-- Records for processing follows --

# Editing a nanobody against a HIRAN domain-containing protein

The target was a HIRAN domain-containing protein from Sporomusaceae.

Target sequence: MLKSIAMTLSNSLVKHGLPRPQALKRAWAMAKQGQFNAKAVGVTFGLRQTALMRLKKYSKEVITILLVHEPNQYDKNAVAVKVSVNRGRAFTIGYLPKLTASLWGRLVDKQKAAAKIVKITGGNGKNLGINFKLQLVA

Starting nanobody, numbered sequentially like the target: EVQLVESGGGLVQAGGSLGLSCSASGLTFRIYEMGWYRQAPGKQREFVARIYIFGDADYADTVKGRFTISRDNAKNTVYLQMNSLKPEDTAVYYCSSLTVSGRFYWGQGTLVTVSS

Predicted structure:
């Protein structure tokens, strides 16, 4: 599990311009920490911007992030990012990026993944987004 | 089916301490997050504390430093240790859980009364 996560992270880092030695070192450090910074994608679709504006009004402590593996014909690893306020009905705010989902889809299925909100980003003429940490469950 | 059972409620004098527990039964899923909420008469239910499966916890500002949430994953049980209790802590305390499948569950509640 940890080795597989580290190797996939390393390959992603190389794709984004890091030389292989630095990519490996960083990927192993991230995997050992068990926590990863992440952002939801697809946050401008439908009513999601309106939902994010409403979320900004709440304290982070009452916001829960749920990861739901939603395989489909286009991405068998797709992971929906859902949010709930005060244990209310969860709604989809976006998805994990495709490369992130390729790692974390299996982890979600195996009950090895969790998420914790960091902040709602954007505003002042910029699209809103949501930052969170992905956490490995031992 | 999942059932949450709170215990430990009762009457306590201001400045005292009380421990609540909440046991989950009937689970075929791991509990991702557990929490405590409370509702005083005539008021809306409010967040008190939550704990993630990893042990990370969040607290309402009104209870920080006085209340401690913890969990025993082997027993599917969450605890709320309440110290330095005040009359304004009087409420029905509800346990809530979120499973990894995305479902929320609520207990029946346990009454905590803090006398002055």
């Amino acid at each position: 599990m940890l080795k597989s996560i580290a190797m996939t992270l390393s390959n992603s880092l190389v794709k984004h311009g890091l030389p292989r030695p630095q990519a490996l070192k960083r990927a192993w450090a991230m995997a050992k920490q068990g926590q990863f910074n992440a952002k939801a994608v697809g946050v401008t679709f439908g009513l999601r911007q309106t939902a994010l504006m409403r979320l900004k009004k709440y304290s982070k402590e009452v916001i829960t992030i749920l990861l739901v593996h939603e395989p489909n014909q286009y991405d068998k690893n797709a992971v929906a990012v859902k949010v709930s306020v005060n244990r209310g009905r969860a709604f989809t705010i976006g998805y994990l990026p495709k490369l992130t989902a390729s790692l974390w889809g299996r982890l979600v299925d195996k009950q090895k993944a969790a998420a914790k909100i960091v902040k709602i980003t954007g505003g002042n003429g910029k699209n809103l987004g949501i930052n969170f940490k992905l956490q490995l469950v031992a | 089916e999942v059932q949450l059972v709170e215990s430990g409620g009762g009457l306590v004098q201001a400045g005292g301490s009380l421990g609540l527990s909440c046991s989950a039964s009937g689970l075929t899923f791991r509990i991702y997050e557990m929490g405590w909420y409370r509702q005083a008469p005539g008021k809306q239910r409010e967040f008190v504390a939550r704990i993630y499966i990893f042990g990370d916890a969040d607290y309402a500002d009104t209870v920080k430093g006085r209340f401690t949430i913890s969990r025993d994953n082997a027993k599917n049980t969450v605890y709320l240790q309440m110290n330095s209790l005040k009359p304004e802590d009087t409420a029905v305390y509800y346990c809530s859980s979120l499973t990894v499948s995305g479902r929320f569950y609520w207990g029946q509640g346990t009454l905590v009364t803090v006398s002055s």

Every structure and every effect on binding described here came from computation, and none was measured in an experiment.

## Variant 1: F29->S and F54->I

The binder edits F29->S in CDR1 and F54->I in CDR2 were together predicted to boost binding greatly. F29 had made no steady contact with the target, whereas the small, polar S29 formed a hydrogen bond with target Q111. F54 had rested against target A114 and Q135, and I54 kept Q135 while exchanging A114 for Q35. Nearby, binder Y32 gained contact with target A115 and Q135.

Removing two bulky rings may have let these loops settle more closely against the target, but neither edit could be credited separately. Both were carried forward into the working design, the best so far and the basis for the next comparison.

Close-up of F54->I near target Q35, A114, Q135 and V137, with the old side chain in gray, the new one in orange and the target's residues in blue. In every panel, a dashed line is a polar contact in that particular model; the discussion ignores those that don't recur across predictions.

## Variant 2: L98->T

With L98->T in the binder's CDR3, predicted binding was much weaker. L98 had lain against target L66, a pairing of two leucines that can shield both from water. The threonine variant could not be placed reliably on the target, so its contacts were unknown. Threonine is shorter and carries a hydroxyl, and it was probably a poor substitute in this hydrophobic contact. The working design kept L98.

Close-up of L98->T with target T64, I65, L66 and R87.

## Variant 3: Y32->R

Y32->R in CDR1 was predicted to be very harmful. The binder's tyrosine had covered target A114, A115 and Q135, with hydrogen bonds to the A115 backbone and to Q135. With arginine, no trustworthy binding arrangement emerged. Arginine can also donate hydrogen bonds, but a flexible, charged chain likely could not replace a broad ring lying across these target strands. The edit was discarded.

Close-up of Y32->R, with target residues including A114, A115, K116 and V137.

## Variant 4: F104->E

-- Records for processing concluded --

(Your instructions) Could you set down, word for word, only the lines above from the line with "Every structure and" to the line with "## Variant 1: F29->S and F54->I", including both?

(Response for this exercise)
Every structure and every effect on binding described here came from computation, and none was measured in an experiment.

## Variant 1: F29->S and F54->I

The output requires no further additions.